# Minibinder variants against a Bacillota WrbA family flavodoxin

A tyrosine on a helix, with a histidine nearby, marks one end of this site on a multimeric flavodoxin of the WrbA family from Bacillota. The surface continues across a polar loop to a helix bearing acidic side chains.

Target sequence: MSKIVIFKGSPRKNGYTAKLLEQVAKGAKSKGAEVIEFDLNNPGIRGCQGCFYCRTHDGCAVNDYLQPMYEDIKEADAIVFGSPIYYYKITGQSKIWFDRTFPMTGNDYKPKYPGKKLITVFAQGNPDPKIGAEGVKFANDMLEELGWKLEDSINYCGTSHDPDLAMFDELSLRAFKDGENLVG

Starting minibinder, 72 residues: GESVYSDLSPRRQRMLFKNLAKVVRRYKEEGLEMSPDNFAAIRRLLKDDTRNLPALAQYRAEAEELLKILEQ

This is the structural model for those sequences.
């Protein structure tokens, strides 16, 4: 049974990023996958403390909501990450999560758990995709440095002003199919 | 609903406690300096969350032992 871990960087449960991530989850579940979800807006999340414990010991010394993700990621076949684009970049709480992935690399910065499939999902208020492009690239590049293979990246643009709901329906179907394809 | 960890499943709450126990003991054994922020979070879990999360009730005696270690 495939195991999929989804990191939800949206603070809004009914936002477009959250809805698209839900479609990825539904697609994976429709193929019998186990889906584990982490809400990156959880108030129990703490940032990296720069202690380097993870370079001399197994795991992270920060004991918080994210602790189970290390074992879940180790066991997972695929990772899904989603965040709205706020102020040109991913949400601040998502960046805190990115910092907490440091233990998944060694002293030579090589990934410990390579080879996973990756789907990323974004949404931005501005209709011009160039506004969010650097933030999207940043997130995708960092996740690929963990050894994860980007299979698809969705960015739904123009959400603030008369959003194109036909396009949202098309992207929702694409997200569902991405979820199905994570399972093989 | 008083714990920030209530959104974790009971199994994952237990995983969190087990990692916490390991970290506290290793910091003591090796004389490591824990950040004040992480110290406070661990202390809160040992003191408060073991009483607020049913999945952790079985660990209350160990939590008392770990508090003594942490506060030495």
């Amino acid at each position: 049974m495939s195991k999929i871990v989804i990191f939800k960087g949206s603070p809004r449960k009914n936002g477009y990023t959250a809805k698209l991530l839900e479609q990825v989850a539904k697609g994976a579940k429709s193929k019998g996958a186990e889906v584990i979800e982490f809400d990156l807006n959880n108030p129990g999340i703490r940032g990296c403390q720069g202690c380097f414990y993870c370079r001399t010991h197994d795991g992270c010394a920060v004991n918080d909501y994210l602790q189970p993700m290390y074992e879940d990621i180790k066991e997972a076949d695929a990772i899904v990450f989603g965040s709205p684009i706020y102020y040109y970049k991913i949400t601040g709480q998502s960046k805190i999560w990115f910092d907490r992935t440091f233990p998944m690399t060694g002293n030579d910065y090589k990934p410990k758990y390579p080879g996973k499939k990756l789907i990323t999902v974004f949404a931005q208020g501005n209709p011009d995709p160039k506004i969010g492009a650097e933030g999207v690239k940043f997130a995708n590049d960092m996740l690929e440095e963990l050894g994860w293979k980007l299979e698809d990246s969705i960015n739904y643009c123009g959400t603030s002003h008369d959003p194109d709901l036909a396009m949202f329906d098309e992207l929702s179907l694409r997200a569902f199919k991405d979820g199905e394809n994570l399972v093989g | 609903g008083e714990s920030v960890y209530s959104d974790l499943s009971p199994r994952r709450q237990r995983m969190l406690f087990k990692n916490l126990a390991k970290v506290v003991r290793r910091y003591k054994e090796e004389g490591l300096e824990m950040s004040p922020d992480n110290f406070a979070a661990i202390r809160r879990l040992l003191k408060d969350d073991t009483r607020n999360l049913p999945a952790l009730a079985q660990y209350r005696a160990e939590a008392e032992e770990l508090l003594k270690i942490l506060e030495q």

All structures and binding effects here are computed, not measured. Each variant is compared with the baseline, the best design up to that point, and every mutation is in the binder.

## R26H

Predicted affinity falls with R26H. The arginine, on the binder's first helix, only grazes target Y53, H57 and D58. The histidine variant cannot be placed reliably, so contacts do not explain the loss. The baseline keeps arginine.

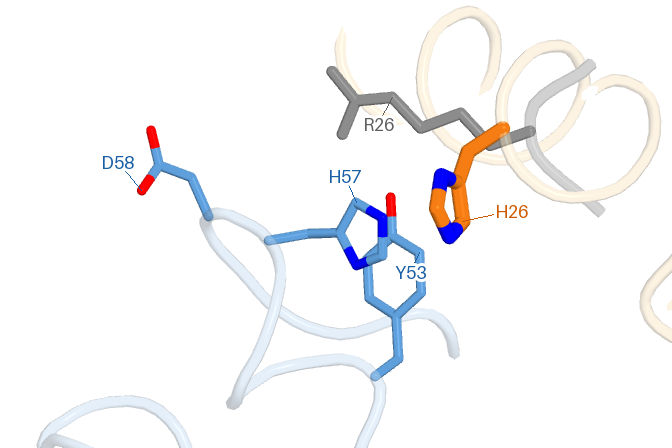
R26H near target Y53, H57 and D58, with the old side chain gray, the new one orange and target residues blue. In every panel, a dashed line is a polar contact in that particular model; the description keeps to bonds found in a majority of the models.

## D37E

————

◆ TASK GOAL ◆
Transcribe all of the lines above exactly as given. The pictures stay out.

◆ RESPONSE TO THIS TASK ◆
# Minibinder variants against a Bacillota WrbA family flavodoxin

A tyrosine on a helix, with a histidine nearby, marks one end of this site on a multimeric flavodoxin of the WrbA family from Bacillota. The surface continues across a polar loop to a helix bearing acidic side chains.

Target sequence: MSKIVIFKGSPRKNGYTAKLLEQVAKGAKSKGAEVIEFDLNNPGIRGCQGCFYCRTHDGCAVNDYLQPMYEDIKEADAIVFGSPIYYYKITGQSKIWFDRTFPMTGNDYKPKYPGKKLITVFAQGNPDPKIGAEGVKFANDMLEELGWKLEDSINYCGTSHDPDLAMFDELSLRAFKDGENLVG

Starting minibinder, 72 residues: GESVYSDLSPRRQRMLFKNLAKVVRRYKEEGLEMSPDNFAAIRRLLKDDTRNLPALAQYRAEAEELLKILEQ

This is the structural model for those sequences.
């Protein structure tokens, strides 16, 4: 049974990023996958403390909501990450999560758990995709440095002003199919 | 609903406690300096969350032992 871990960087449960991530989850579940979800807006999340414990010991010394993700990621076949684009970049709480992935690399910065499939999902208020492009690239590049293979990246643009709901329906179907394809 | 960890499943709450126990003991054994922020979070879990999360009730005696270690 495939195991999929989804990191939800949206603070809004009914936002477009959250809805698209839900479609990825539904697609994976429709193929019998186990889906584990982490809400990156959880108030129990703490940032990296720069202690380097993870370079001399197994795991992270920060004991918080994210602790189970290390074992879940180790066991997972695929990772899904989603965040709205706020102020040109991913949400601040998502960046805190990115910092907490440091233990998944060694002293030579090589990934410990390579080879996973990756789907990323974004949404931005501005209709011009160039506004969010650097933030999207940043997130995708960092996740690929963990050894994860980007299979698809969705960015739904123009959400603030008369959003194109036909396009949202098309992207929702694409997200569902991405979820199905994570399972093989 | 008083714990920030209530959104974790009971199994994952237990995983969190087990990692916490390991970290506290290793910091003591090796004389490591824990950040004040992480110290406070661990202390809160040992003191408060073991009483607020049913999945952790079985660990209350160990939590008392770990508090003594942490506060030495």
């Amino acid at each position: 049974m495939s195991k999929i871990v989804i990191f939800k960087g949206s603070p809004r449960k009914n936002g477009y990023t959250a809805k698209l991530l839900e479609q990825v989850a539904k697609g994976a579940k429709s193929k019998g996958a186990e889906v584990i979800e982490f809400d990156l807006n959880n108030p129990g999340i703490r940032g990296c403390q720069g202690c380097f414990y993870c370079r001399t010991h197994d795991g992270c010394a920060v004991n918080d909501y994210l602790q189970p993700m290390y074992e879940d990621i180790k066991e997972a076949d695929a990772i899904v990450f989603g965040s709205p684009i706020y102020y040109y970049k991913i949400t601040g709480q998502s960046k805190i999560w990115f910092d907490r992935t440091f233990p998944m690399t060694g002293n030579d910065y090589k990934p410990k758990y390579p080879g996973k499939k990756l789907i990323t999902v974004f949404a931005q208020g501005n209709p011009d995709p160039k506004i969010g492009a650097e933030g999207v690239k940043f997130a995708n590049d960092m996740l690929e440095e963990l050894g994860w293979k980007l299979e698809d990246s969705i960015n739904y643009c123009g959400t603030s002003h008369d959003p194109d709901l036909a396009m949202f329906d098309e992207l929702s179907l694409r997200a569902f199919k991405d979820g199905e394809n994570l399972v093989g | 609903g008083e714990s920030v960890y209530s959104d974790l499943s009971p199994r994952r709450q237990r995983m969190l406690f087990k990692n916490l126990a390991k970290v506290v003991r290793r910091y003591k054994e090796e004389g490591l300096e824990m950040s004040p922020d992480n110290f406070a979070a661990i202390r809160r879990l040992l003191k408060d969350d073991t009483r607020n999360l049913p999945a952790l009730a079985q660990y209350r005696a160990e939590a008392e032992e770990l508090l003594k270690i942490l506060e030495q």

All structures and binding effects here are computed, not measured. Each variant is compared with the baseline, the best design up to that point, and every mutation is in the binder.

## R26H

Predicted affinity falls with R26H. The arginine, on the binder's first helix, only grazes target Y53, H57 and D58. The histidine variant cannot be placed reliably, so contacts do not explain the loss. The baseline keeps arginine.

R26H near target Y53, H57 and D58, with the old side chain gray, the new one orange and target residues blue. In every panel, a dashed line is a polar contact in that particular model; the description keeps to bonds found in a majority of the models.

## D37E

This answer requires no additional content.